Cardiac and Lymphocyte β-Adrenoceptors in Perinephritis Hypertension in the Rabbit

The effects of perinephritis hypertension on lymphocyte and cardiac beta-adrenoceptors in the rabbit were examined. Hypertensive animals 8-12 weeks after surgery had an increase in cardiac weight consistent with hypertrophy compared with sham-operated age-matched controls. Specific binding of [I125] iodocyanopindolol (ICYP) to cardiac ventricular membranes was reduced in the hypertensive animals (Bmax44 +/- 14 in hypertensives and 30 +/- 15 fmoles/mg protein in controls; p less than 0.01).
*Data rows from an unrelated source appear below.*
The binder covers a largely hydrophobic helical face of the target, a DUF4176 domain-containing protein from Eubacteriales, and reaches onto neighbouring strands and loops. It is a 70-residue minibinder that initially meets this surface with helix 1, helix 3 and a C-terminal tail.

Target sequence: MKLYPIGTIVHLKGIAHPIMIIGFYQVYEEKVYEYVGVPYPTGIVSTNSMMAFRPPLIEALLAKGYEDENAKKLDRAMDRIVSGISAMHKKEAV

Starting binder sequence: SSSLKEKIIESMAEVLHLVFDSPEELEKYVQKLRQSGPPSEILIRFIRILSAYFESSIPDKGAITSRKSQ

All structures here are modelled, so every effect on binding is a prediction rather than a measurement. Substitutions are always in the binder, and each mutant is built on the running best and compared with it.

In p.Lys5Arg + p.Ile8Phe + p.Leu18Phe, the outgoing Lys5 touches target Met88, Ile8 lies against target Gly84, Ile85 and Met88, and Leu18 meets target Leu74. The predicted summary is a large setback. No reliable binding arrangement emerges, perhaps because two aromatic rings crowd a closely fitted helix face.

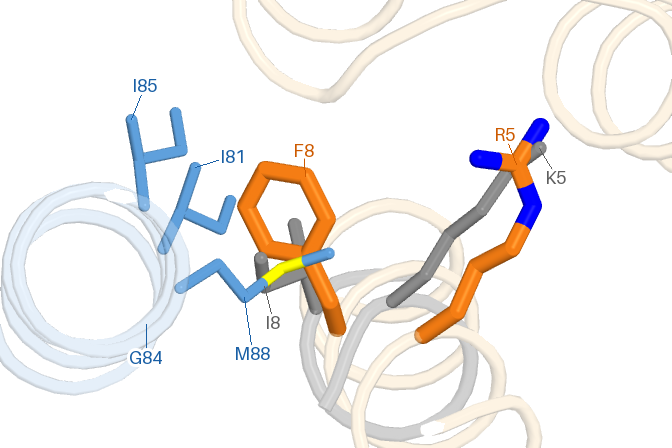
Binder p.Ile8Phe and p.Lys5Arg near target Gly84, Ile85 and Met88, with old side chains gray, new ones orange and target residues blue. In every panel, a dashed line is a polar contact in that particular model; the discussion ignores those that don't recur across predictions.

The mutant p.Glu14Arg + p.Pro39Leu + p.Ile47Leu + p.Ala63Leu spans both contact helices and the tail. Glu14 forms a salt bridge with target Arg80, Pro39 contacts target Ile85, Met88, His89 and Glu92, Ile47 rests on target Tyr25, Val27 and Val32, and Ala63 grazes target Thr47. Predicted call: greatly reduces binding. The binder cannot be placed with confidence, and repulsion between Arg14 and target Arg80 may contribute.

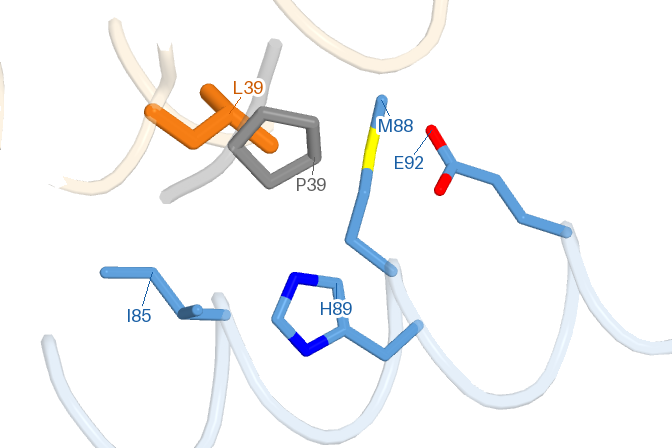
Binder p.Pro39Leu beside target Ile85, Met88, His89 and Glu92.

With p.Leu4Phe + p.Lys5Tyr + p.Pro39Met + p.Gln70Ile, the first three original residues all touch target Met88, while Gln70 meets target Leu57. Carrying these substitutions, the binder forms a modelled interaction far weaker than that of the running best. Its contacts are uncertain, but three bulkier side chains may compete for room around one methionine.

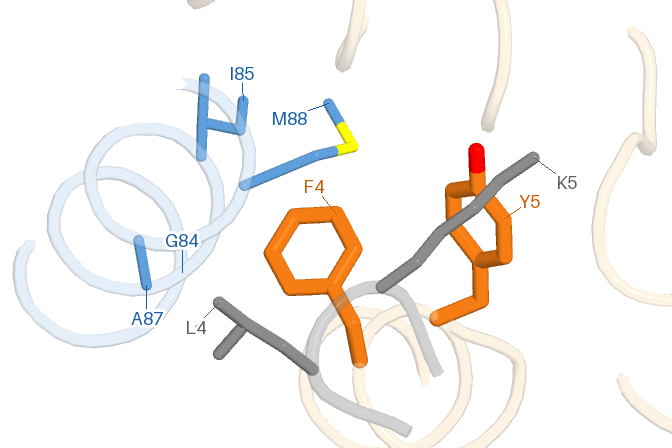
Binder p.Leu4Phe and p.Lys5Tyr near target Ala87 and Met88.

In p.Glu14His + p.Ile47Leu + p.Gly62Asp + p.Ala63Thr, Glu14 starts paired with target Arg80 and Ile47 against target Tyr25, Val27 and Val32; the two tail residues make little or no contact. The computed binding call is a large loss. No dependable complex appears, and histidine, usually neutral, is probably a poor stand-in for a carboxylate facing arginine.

However, weight-matched ventricles from a group of older sham-operated normotensive rabbits showed a similar cardiac beta-receptor number to that found in the hypertensive animals. There were no changes in affinity of the ligand for the binding site. The reduction in cardiac beta-receptor density was not accompanied by changes in the chronotropic or blood pressure responses to isoprenaline in the conscious animal. Specific ICYP binding to lymphocyte beta-receptors did not differ significantly between the hypertensive and age-matched normotensive animals. Lymphocyte beta-adrenoceptors thus may not always reflect changes in heart beta-adrenoceptors, and changes in receptor density may not be directly related to blood pressure or have identifiable functional significance.